The second picture had to be a figure drawing in light of the time I spent at art school with Peter honing my drawing skills and getting my eye “in” to both see and depict what I was looking at. I have, however, done a change in gender because this was a more recent figure study while as an art student we were always drawing the incredibly well muscled gardener Morgan who could be guaranteed to hold a pose perfectly for at least an hour.

The third one in the present display is playing with the effects of light and when you put it into a night-time setting and add water reflections it gives you marvellous scope for depicting those effects. It’s “Reflections of Albert Dock at Night” and is done in pastels based on photographs that I took of the scene one winter evening when I had gone to watch Charlotte Dujardin doing a demonstration riding her superstar Valegro. And yes, it was in Africa that I first got my love of horses and horse riding.

I aim to change the window display during my period as “Artist of the Month” and I want to include this watercolour of a misty morning in London in tribute to Monet. I will also change the pastel drawing to another one that plays with light and shade but whose subject takes me back to my childhood days playing with members of the big cat family. The third change will be to swap the seated figure for a ballerina performing on stage.

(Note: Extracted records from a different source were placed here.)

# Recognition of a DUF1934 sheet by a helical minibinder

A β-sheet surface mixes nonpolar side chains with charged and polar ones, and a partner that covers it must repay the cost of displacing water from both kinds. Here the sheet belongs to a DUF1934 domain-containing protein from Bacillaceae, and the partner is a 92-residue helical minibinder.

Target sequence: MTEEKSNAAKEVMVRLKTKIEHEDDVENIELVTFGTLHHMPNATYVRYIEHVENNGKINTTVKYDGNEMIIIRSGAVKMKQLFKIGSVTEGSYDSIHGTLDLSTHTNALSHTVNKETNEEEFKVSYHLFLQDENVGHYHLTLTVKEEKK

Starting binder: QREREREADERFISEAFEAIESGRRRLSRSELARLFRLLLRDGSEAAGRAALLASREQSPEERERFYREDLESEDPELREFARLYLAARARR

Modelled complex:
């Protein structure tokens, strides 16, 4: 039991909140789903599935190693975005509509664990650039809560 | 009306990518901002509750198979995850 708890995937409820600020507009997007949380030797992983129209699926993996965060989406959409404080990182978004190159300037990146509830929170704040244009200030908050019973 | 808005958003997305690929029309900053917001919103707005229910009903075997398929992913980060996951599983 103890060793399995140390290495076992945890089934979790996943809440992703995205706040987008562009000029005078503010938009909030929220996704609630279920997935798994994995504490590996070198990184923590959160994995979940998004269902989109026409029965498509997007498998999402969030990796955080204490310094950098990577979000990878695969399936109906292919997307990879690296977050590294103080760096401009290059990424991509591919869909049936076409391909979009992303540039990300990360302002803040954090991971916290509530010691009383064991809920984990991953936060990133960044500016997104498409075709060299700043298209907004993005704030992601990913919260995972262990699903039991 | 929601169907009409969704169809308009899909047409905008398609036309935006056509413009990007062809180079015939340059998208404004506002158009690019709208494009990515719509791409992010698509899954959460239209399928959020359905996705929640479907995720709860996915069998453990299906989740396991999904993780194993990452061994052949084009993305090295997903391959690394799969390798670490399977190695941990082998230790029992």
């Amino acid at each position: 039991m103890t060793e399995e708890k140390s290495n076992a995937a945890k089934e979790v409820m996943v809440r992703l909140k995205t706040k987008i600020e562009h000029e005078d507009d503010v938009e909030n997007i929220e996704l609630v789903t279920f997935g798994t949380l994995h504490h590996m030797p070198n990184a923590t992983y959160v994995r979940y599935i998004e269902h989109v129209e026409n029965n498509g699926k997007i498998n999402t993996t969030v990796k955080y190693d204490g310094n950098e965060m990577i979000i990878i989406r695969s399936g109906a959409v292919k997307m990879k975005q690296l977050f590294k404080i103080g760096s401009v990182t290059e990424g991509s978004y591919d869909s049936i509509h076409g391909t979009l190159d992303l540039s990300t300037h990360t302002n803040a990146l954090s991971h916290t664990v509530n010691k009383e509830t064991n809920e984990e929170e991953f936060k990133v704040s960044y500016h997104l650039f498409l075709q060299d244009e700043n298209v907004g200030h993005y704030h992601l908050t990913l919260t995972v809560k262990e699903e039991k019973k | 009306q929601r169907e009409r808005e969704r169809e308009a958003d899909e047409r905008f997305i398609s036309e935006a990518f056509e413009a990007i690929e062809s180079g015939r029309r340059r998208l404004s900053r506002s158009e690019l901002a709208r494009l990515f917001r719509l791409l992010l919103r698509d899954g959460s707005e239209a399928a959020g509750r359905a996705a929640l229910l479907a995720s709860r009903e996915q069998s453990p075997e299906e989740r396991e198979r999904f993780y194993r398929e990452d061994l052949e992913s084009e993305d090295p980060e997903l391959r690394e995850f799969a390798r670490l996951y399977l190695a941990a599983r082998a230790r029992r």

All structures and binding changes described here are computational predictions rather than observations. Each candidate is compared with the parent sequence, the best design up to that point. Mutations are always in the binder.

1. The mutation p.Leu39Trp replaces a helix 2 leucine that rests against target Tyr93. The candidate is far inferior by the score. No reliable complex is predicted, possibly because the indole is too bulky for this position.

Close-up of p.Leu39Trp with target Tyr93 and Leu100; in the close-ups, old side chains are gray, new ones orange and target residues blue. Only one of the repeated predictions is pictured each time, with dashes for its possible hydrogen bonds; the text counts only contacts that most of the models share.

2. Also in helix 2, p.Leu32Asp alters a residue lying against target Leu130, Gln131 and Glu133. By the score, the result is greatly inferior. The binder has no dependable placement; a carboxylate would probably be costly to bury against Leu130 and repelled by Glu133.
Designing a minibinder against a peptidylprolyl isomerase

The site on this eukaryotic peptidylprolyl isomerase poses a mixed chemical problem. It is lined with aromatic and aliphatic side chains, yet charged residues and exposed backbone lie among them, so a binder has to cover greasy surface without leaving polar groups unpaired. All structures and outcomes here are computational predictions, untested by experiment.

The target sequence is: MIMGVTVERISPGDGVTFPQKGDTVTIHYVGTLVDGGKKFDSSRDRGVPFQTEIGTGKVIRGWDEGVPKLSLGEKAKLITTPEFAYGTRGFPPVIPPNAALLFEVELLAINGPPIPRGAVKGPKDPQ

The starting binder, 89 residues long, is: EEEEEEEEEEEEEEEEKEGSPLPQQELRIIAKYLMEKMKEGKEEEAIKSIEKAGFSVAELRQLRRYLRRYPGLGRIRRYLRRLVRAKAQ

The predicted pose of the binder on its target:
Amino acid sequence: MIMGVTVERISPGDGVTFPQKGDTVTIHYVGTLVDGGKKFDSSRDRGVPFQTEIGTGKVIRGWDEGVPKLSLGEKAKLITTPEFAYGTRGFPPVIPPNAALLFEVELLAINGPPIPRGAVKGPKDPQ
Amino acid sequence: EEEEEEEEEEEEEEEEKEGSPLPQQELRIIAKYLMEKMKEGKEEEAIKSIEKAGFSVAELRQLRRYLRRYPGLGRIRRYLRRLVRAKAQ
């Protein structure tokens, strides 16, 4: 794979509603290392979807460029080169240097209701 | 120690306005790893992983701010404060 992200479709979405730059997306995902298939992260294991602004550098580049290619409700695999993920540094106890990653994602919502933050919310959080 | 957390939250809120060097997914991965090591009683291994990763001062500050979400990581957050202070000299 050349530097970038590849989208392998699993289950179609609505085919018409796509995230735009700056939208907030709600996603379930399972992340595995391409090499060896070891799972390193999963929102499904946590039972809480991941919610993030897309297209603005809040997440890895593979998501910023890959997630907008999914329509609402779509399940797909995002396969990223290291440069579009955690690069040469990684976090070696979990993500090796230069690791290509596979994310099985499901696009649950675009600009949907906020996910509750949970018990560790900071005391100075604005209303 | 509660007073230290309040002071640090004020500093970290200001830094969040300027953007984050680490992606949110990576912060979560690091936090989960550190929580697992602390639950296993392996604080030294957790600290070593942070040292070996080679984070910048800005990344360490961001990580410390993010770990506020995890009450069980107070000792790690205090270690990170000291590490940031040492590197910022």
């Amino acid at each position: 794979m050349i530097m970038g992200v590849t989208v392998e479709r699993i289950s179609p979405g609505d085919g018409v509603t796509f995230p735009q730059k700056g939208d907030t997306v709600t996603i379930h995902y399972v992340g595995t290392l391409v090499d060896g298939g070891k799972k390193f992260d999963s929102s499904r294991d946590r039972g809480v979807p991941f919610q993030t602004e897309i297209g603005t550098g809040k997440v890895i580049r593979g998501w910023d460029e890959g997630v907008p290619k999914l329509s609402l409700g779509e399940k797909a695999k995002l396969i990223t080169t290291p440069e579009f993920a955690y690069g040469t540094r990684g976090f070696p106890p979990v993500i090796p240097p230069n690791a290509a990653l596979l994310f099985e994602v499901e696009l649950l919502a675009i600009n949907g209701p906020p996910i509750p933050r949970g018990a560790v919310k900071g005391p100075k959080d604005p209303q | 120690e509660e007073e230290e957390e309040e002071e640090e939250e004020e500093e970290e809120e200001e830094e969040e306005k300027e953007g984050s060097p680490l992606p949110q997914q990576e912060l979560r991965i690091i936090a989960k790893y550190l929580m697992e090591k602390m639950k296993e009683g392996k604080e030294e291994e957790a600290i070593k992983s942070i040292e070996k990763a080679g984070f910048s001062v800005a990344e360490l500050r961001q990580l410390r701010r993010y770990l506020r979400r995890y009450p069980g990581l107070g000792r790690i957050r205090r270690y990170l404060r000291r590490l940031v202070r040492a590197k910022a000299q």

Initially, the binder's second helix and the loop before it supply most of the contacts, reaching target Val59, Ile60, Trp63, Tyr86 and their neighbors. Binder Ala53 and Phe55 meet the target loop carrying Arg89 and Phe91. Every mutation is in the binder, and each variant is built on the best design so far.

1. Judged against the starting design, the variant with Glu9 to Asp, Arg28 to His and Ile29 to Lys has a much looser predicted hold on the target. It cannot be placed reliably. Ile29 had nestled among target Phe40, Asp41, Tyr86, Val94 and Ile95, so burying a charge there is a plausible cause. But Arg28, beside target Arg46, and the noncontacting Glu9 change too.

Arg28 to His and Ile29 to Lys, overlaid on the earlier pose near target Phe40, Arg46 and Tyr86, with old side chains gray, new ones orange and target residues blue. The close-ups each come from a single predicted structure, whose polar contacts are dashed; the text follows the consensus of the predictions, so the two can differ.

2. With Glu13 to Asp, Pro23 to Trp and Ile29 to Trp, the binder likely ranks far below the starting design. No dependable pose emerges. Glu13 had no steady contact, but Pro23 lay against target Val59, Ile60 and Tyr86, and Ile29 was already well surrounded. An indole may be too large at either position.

Finally, there’s another special link from my past inspiration to my current art work. The other half of my art business is “You CAN draw and paint” teaching drawing and painting using those well honed skills and techniques first taught to me nearly half a century ago on the other side of the globe.

For two of the weeks that my work is on display the rest of the gallery will be filled with the work of ten of my art students. Their exhibition “We CAN draw and paint” runs from Tuesday August 8th to Saturday August 19th. It is the first time that any of them have ever exhibited their work in public so I am delighted they have stepped up to the challenge and am more proud of them than they can possibly know.